ジョナス・フェルナンデス欧州議会議員の質問に答える形で、ドラギ氏はECBがデジタル通貨の利用を検討する以前に、デジタル通貨の基幹技術が依然として「かなりの開発」を必要としていると指摘。「ECBおよびユーロシステムは現在のところ、中央銀行のデジタル通貨を発行する計画を立てていない」と、述べた上でドラギ氏は次のように述べた。

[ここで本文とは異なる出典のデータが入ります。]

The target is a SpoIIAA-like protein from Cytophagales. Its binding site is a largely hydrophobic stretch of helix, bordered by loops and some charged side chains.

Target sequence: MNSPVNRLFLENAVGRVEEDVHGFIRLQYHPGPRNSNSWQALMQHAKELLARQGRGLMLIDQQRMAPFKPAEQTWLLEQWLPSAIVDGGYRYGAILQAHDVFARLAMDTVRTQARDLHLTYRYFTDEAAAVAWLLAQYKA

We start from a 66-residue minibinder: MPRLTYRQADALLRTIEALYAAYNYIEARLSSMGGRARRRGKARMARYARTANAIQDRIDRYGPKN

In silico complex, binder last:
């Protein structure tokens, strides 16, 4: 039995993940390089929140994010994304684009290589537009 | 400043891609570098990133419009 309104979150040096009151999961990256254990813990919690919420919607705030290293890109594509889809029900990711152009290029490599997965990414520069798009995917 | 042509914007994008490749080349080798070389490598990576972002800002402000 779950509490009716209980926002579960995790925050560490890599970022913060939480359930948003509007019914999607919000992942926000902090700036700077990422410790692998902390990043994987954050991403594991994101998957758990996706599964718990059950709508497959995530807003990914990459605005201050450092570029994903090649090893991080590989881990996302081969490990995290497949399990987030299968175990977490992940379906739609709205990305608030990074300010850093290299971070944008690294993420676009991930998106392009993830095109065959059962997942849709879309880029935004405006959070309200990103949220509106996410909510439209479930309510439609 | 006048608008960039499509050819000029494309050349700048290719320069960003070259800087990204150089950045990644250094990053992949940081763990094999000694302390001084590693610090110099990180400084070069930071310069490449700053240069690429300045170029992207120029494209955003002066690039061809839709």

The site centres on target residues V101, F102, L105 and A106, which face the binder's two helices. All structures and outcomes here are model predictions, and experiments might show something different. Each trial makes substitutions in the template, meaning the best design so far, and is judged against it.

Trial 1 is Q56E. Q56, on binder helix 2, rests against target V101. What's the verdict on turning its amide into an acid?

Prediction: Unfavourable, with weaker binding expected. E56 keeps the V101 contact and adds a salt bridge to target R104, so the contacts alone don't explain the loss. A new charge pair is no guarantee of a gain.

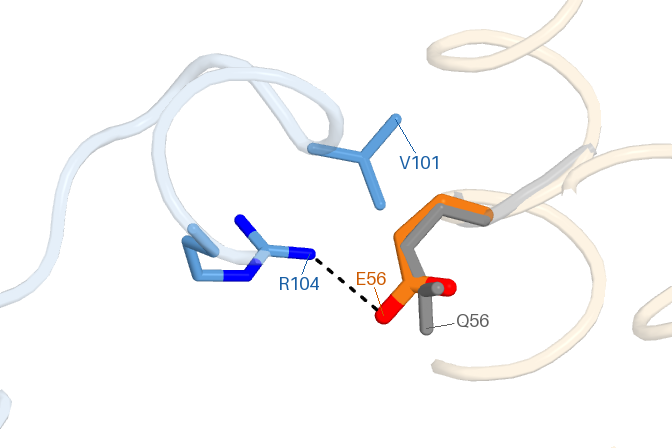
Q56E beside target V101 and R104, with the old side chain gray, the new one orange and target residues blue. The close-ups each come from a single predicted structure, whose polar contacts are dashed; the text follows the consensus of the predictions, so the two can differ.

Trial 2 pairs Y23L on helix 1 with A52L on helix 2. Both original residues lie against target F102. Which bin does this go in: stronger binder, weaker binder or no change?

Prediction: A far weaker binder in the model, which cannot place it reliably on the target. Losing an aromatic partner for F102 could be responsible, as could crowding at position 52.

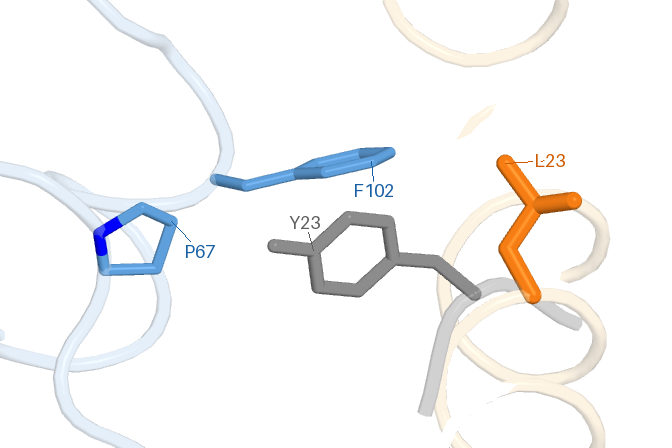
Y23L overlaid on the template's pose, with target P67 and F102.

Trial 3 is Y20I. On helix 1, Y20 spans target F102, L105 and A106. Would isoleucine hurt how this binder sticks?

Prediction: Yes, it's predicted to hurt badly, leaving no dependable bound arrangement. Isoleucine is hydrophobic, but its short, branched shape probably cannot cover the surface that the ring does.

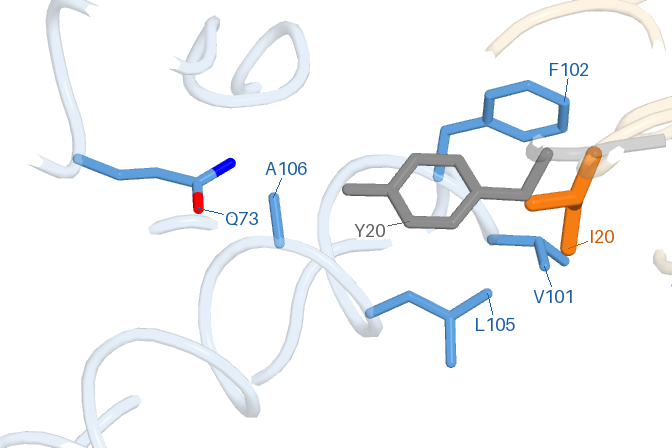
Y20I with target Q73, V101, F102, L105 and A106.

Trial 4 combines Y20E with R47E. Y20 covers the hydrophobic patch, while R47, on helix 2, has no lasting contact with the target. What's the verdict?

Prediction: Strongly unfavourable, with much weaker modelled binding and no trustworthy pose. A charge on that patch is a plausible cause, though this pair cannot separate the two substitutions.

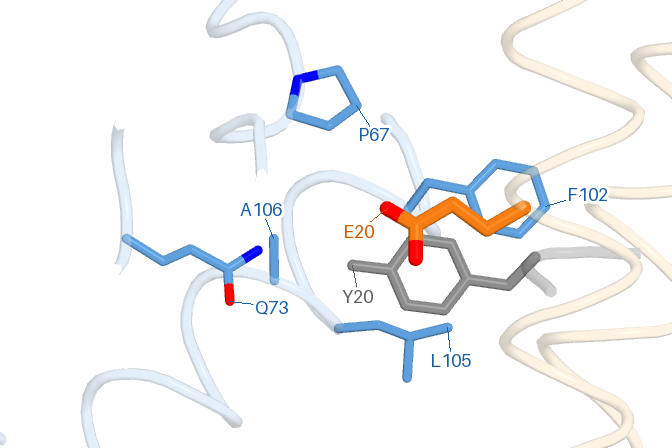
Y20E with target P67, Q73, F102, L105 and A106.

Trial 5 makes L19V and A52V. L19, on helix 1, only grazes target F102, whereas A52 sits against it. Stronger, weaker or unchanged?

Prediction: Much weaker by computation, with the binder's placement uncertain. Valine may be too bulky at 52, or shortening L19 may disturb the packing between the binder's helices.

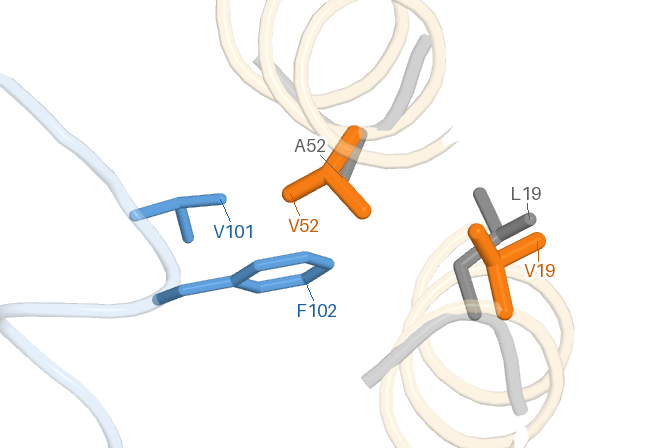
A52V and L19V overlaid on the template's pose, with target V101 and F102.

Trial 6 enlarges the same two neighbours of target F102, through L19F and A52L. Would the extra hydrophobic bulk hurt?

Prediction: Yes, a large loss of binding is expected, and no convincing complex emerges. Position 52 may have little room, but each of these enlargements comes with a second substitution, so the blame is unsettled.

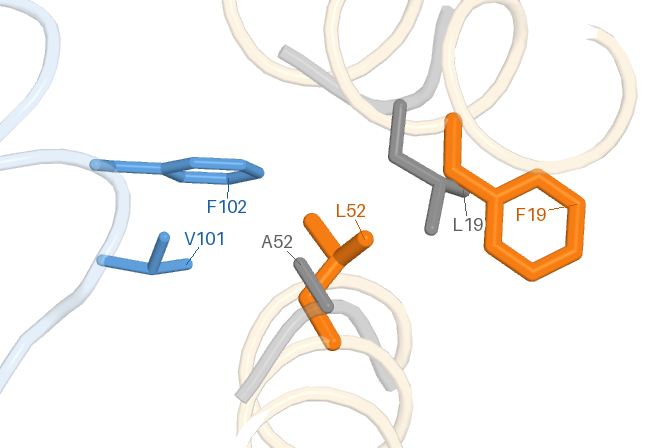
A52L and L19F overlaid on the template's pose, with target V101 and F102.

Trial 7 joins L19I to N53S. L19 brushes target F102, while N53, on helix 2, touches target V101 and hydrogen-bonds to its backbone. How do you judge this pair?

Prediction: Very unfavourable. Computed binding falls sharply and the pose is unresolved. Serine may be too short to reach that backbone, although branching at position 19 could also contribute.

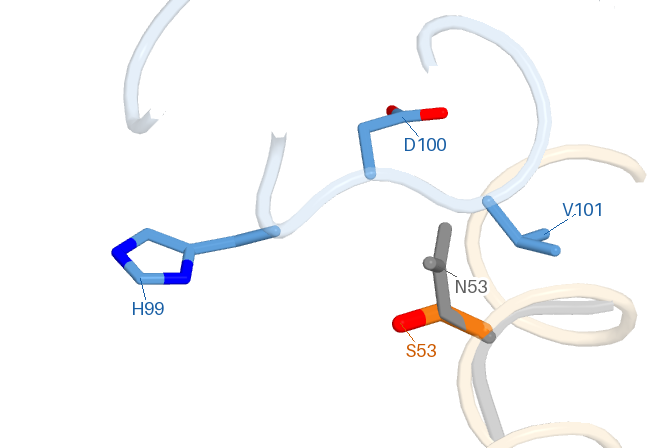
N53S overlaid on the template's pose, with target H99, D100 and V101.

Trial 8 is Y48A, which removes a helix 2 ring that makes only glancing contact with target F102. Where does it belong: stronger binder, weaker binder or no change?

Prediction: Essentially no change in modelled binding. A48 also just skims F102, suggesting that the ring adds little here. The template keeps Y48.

「中央銀行のデジタル通貨(中略)を発行するために使用される可能性がある技術は、まだ十分に試験が行われておらず、中央銀行の環境下で使用できるようになるまでにさらにかなりの開発が必要だ」
「家庭や企業向けの個々の口座を中央銀行が管理することになれば、中央銀行が銀行部門との小口預金獲得競争に参入することになり、相当な運用コストとリスク発生に帰結する可能性がある。」

EUの28の加盟国では、現金通貨の需要が「伸び続けている」ことに言及しつつ、現在のところユーロ圏でデジタル通貨を発行する「明確な必要性はみられない」と付け加えた。

一方でドラギ氏は次のようにも述べた。

「とはいえ、私たちは、現金を補完するモノとしてデジタル通貨を発行した場合に生じるであろう結果について、慎重に分析を進めている」

今年すでに、ECBと国際決済銀行(BIS)が出した共同報告書の中で、デジタル通貨を発行した場合に生じる 「副作用」が焦点になっており、また、同報告書では事前にさらに多くの研究が必要であることが述べられている。